YOUR OBJECTIVE: Your task is to transcribe exactly, and only, the lines running from the one with "Binder Ala15, in" to the end of the listing below, inclusive, with every picture left out.

EXTRACTED DATA:
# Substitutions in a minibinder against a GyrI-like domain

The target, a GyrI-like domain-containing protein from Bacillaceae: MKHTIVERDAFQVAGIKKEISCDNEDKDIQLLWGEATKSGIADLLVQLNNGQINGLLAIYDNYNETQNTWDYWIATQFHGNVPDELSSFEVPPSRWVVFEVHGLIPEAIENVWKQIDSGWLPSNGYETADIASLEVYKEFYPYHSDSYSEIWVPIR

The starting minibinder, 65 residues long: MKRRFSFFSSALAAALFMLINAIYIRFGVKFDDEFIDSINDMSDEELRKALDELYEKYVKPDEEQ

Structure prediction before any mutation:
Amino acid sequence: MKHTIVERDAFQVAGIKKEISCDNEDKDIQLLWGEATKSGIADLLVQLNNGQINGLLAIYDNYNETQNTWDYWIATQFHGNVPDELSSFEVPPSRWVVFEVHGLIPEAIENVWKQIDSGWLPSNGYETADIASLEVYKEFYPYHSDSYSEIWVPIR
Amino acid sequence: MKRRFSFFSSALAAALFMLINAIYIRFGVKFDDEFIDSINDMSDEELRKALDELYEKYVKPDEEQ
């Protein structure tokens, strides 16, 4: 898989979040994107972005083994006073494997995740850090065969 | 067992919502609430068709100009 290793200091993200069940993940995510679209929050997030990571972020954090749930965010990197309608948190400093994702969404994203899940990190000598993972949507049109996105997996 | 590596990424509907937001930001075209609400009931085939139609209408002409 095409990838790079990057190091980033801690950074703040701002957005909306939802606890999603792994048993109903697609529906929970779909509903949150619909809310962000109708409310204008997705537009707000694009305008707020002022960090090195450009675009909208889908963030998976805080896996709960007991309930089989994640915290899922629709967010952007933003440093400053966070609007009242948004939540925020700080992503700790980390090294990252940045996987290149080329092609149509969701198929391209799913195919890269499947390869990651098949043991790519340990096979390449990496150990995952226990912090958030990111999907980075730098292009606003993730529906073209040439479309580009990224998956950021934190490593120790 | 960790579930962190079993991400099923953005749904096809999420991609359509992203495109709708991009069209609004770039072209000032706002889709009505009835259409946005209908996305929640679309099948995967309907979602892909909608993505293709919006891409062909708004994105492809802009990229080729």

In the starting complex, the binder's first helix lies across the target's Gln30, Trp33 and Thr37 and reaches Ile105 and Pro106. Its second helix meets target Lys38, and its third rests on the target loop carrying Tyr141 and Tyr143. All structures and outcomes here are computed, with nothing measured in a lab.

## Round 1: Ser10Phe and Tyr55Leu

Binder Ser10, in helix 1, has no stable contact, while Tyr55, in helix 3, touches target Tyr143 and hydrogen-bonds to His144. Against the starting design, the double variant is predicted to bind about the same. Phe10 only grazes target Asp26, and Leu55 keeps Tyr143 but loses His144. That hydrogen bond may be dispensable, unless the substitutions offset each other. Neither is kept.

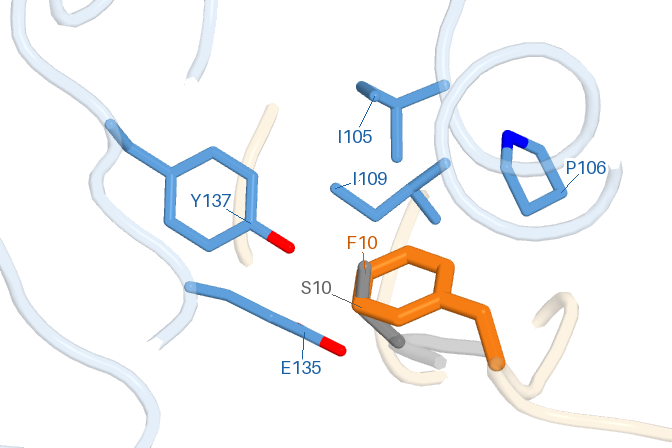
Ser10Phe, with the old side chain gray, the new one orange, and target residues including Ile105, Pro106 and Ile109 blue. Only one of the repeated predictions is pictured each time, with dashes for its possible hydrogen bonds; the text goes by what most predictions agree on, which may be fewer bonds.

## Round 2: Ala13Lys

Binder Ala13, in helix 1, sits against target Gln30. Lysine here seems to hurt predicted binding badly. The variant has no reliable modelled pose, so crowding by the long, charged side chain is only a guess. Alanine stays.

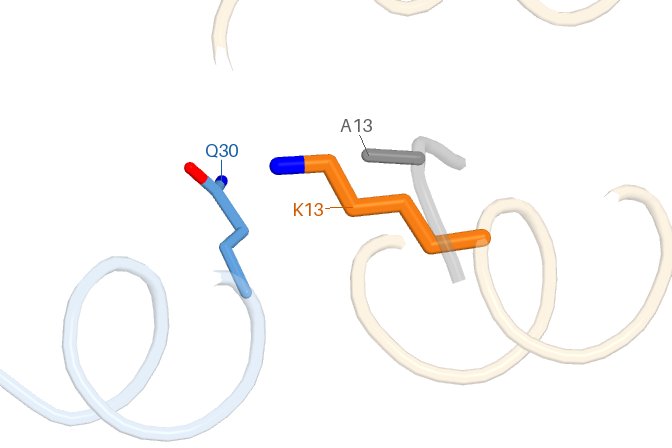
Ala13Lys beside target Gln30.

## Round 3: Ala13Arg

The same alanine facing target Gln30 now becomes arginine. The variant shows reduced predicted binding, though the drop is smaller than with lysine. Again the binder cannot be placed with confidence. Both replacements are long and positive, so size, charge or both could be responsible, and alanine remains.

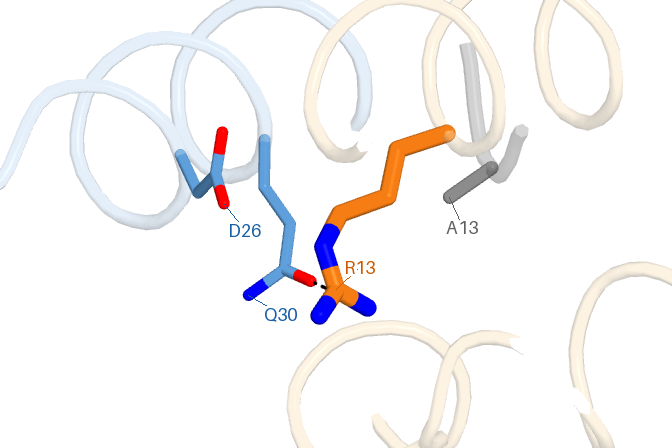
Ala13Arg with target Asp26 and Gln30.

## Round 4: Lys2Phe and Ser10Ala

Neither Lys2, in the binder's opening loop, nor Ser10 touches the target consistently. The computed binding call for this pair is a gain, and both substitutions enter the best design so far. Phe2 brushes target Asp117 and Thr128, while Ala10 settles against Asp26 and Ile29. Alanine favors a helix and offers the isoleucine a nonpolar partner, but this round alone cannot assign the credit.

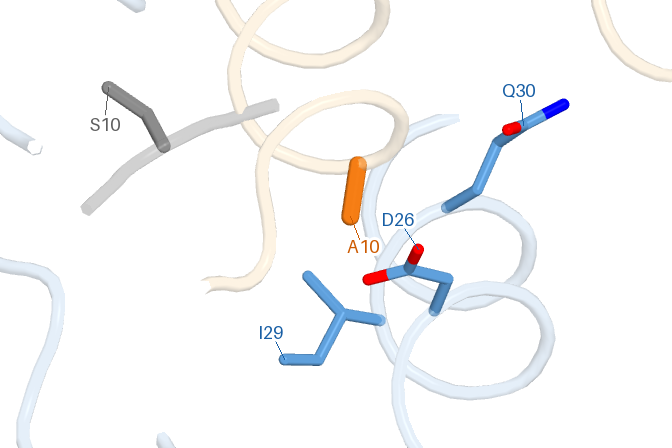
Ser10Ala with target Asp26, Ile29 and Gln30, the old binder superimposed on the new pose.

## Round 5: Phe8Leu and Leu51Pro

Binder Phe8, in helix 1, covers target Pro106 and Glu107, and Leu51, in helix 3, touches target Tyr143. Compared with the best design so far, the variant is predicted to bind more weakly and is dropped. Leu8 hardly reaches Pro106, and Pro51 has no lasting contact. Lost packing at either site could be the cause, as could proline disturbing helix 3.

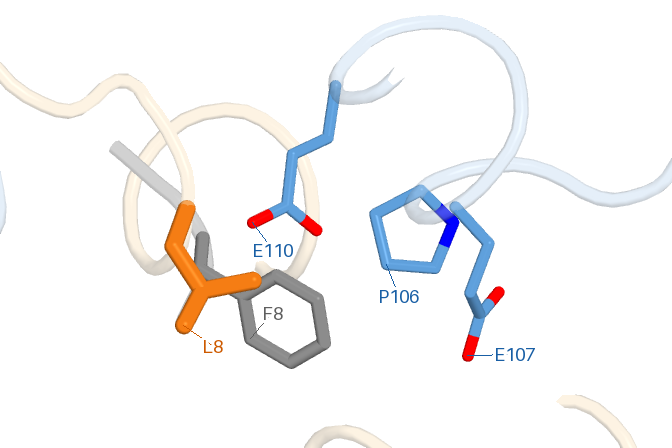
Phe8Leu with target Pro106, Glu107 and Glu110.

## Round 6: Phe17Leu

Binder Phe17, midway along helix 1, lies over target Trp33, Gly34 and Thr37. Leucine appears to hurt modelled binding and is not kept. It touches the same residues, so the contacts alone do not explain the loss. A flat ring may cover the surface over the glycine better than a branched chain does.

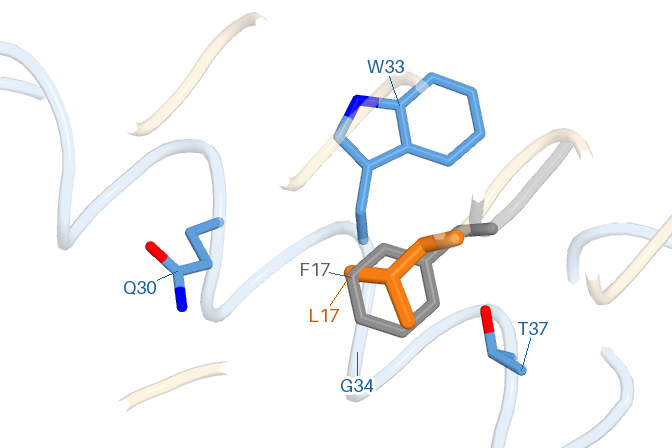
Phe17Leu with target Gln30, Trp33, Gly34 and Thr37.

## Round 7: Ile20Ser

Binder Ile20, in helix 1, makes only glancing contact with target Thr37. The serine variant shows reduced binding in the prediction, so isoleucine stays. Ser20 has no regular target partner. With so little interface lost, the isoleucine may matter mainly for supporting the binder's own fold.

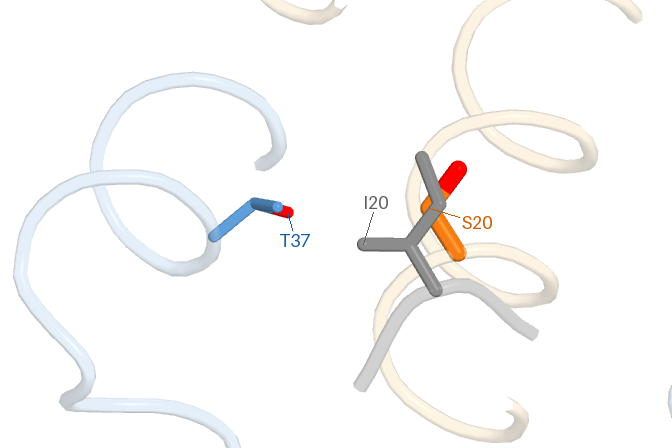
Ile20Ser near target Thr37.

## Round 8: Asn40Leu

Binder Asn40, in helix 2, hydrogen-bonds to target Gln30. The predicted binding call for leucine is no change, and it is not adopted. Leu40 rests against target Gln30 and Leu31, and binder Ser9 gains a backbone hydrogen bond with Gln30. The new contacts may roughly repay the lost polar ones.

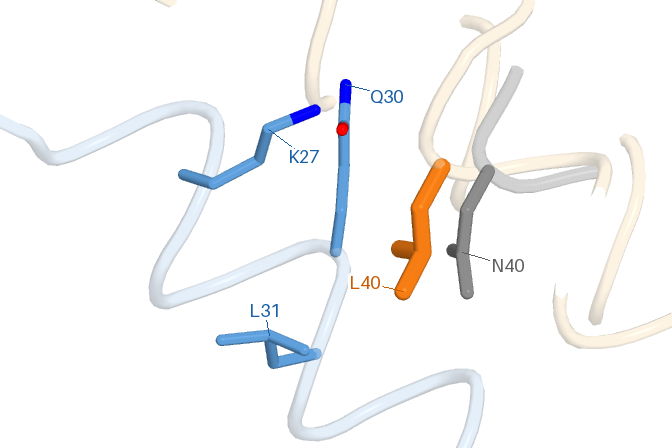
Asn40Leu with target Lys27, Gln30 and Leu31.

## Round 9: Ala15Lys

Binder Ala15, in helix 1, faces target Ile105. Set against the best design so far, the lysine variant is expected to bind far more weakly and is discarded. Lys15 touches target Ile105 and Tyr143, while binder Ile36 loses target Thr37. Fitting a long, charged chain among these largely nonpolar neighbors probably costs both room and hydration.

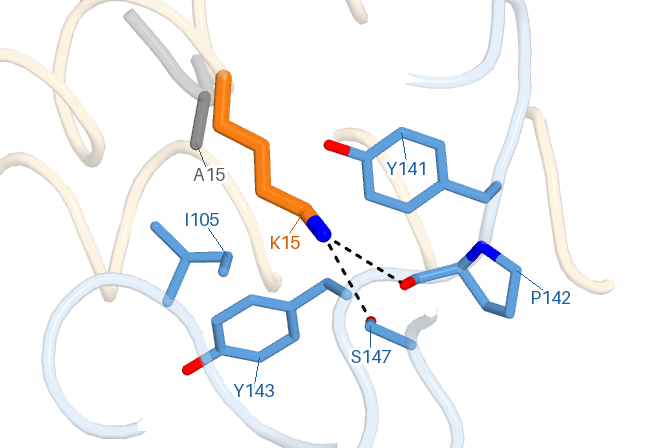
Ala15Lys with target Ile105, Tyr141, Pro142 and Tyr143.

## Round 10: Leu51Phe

TASK RESULT:
Binder Ala15, in helix 1, faces target Ile105. Set against the best design so far, the lysine variant is expected to bind far more weakly and is discarded. Lys15 touches target Ile105 and Tyr143, while binder Ile36 loses target Thr37. Fitting a long, charged chain among these largely nonpolar neighbors probably costs both room and hydration.

Ala15Lys with target Ile105, Tyr141, Pro142 and Tyr143.

## Round 10: Leu51Phe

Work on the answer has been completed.